Background and education

Knowledge of the life of Pericles derives largely from two sources. The historian Thucydides admired him profoundly and refused to criticize him. His account suffers from the fact that, 40 years younger, he had no firsthand knowledge of Pericles’ early career; it suffers also from his approach, which concentrates exclusively on Pericles’ intellectual capacity and his war leadership, omitting biographical details, which Thucydides thought irrelevant to his theme. The gaps are partly filled by the Greek writer Plutarch, who, 500 years later, began writing the life of Pericles to illustrate a man of unchallengeable virtue and greatness at grips with the fickleness of the mob and finished rather puzzled by the picture he found in his sources of Pericles’ responsibility for a needless war. These sources are not all ascertainable, but they certainly preserve an invaluable amount of fact and contemporary gossip, which is sometimes nearly as useful.

Pericles was born into the first generation able to use the new weapon of the popular vote against the old power of family politics. His father, Xanthippus, a typical member of this generation, almost certainly of an old family, began his political career by a dynastic marriage into the controversial family of the Alcmaeonids. He soon left their political camp, probably on the question of relations with Persia, and took the then new path of legal prosecution as a political weapon.

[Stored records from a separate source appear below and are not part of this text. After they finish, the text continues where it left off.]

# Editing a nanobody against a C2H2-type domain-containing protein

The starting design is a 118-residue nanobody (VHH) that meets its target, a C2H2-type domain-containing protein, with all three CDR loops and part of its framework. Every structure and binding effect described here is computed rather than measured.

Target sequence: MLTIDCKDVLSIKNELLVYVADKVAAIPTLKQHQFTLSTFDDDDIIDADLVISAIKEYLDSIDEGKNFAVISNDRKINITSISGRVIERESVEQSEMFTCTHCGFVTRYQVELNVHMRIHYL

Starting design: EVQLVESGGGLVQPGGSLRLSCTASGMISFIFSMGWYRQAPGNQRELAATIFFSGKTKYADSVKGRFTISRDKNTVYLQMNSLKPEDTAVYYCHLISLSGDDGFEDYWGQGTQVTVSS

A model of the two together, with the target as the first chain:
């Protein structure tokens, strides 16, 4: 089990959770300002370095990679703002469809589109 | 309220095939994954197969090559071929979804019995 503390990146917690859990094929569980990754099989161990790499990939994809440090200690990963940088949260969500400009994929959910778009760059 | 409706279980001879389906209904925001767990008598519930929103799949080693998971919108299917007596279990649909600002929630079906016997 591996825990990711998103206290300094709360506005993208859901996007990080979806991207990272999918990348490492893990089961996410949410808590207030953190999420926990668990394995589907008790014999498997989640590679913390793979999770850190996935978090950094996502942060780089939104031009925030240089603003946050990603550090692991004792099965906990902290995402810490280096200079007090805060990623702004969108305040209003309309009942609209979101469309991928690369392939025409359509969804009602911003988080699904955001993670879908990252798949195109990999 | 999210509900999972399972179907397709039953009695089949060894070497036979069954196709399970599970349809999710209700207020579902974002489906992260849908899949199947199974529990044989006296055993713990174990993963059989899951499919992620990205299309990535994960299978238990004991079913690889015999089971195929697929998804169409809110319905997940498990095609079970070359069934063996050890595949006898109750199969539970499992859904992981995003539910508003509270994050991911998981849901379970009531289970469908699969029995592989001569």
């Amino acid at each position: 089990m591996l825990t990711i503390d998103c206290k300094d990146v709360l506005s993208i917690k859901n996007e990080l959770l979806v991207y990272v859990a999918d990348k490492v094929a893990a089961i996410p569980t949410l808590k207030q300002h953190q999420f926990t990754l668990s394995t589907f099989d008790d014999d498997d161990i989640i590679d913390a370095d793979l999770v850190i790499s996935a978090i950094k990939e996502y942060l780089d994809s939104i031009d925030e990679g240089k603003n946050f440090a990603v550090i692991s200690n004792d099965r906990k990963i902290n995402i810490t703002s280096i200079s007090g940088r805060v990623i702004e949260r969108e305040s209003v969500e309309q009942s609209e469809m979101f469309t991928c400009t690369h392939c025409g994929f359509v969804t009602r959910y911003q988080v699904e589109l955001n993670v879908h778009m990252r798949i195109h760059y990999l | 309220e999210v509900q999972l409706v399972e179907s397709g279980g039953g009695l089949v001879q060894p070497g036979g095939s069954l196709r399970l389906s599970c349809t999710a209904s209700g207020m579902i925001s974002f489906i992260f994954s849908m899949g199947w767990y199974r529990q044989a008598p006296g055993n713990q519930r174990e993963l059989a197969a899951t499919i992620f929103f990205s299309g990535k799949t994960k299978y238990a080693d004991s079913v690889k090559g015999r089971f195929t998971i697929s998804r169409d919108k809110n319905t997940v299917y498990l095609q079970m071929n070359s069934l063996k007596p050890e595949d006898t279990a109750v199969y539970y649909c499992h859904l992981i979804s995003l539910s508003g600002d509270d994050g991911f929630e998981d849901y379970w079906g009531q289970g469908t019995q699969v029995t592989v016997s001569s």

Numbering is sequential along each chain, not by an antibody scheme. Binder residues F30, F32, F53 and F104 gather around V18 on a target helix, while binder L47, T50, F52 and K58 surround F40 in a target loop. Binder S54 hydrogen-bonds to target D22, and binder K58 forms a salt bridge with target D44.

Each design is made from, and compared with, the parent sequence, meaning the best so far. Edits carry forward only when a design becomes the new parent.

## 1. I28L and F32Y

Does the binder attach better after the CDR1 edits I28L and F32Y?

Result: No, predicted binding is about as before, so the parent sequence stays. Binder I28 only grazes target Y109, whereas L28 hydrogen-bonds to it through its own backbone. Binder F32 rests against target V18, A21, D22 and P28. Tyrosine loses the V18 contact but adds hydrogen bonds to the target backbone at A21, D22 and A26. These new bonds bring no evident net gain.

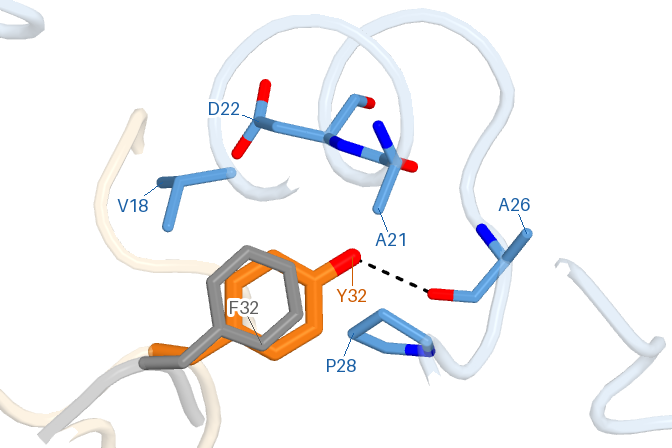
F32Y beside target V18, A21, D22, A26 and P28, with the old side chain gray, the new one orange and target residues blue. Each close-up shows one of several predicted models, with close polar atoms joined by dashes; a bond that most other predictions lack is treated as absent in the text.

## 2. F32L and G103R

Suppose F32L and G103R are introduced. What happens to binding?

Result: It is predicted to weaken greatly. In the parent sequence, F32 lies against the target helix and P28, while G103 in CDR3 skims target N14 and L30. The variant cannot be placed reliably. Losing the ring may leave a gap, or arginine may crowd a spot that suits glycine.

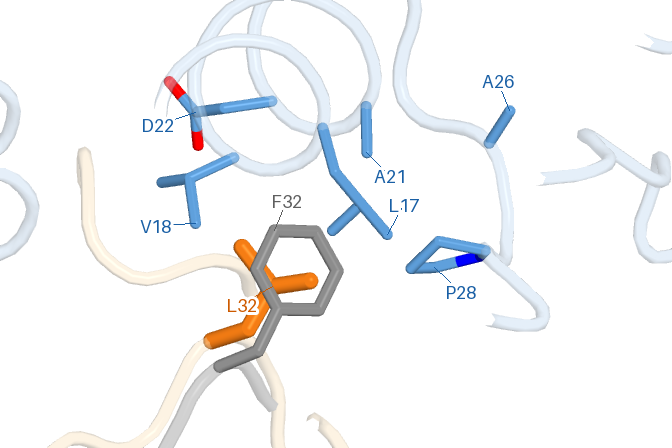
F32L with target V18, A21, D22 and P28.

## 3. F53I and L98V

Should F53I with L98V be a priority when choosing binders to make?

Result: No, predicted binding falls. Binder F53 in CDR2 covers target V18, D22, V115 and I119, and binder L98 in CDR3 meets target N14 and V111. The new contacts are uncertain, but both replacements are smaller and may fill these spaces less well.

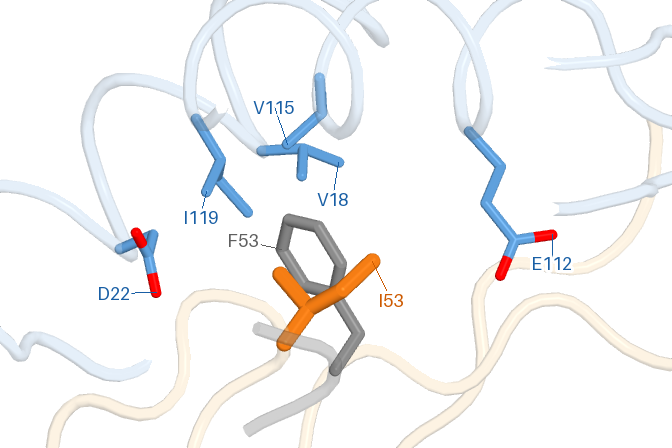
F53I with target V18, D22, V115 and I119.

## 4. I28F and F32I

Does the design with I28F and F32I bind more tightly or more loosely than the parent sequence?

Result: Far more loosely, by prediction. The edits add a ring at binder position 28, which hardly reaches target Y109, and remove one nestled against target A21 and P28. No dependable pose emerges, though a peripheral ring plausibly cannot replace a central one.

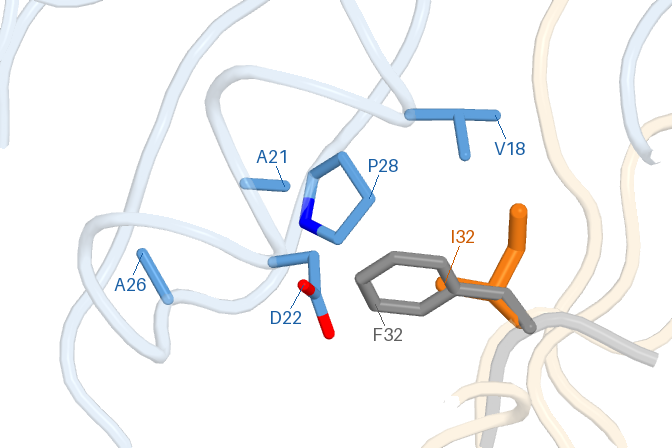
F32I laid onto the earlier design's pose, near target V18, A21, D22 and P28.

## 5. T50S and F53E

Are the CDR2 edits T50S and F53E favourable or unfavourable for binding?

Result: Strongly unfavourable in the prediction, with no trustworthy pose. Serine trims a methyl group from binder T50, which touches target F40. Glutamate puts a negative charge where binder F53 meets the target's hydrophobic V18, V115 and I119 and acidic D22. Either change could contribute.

Perhaps outbid in his search for popular support, Xanthippus was ostracized in 484 bce, though he returned in 480 to command the Athenian force at Mycale in 479, probably dying soon after. From him Pericles may have inherited a leaning toward the people, along with landed property at Cholargus, just north of Athens, which put him high, though not quite at the highest level, on the Athenian pyramid of wealth.

His Alcmaeonid mother, Agariste, provided him with relationships of sharply diminishing political value and her family curse, a religious defilement that was occasionally used against him by his enemies. A few days before Pericles’ birth, according to the Greek historian Herodotus, Agariste dreamed she bore a lion. The symbolism, although ambiguous, is most likely to be unfavourable. That Pericles’ skull was of unusual shape seems well attested, but one can hardly speculate about the possible psychological consequences.

The only name associated with his early education is that of the musical theorist Damon, whose influence, it is said, was not just confined to music. The arrival of the Sophist philosophers in Athens occurred during his middle life, and he seems to have taken full advantage of the society of Zeno and particularly Anaxagoras, from whom he is said to have learned impassivity in the face of trouble and insult and skepticism about alleged divine phenomena.

The first known date in his life is 472 bce, when he paid for the production of the playwright Aeschylus’ Persian trilogy. Nothing further is known until 463, when he unsuccessfully prosecuted Cimon, the leading general and statesman of the day, on a charge of having neglected a chance to conquer Macedonia; this implies that Pericles advocated an aggressive policy of expansion for Athens. Only rumour associates him directly with the political convulsion of the next two years, which drove Cimon into exile, swung Athens away from its alignment with Sparta, and decisively strengthened the democratic elements in the Athenian constitution; but he probably did support the democratic leader Ephialtes in this period, and his introduction of pay for juries, unfortunately undatable, is a logical consequence of Ephialtes’ reforms.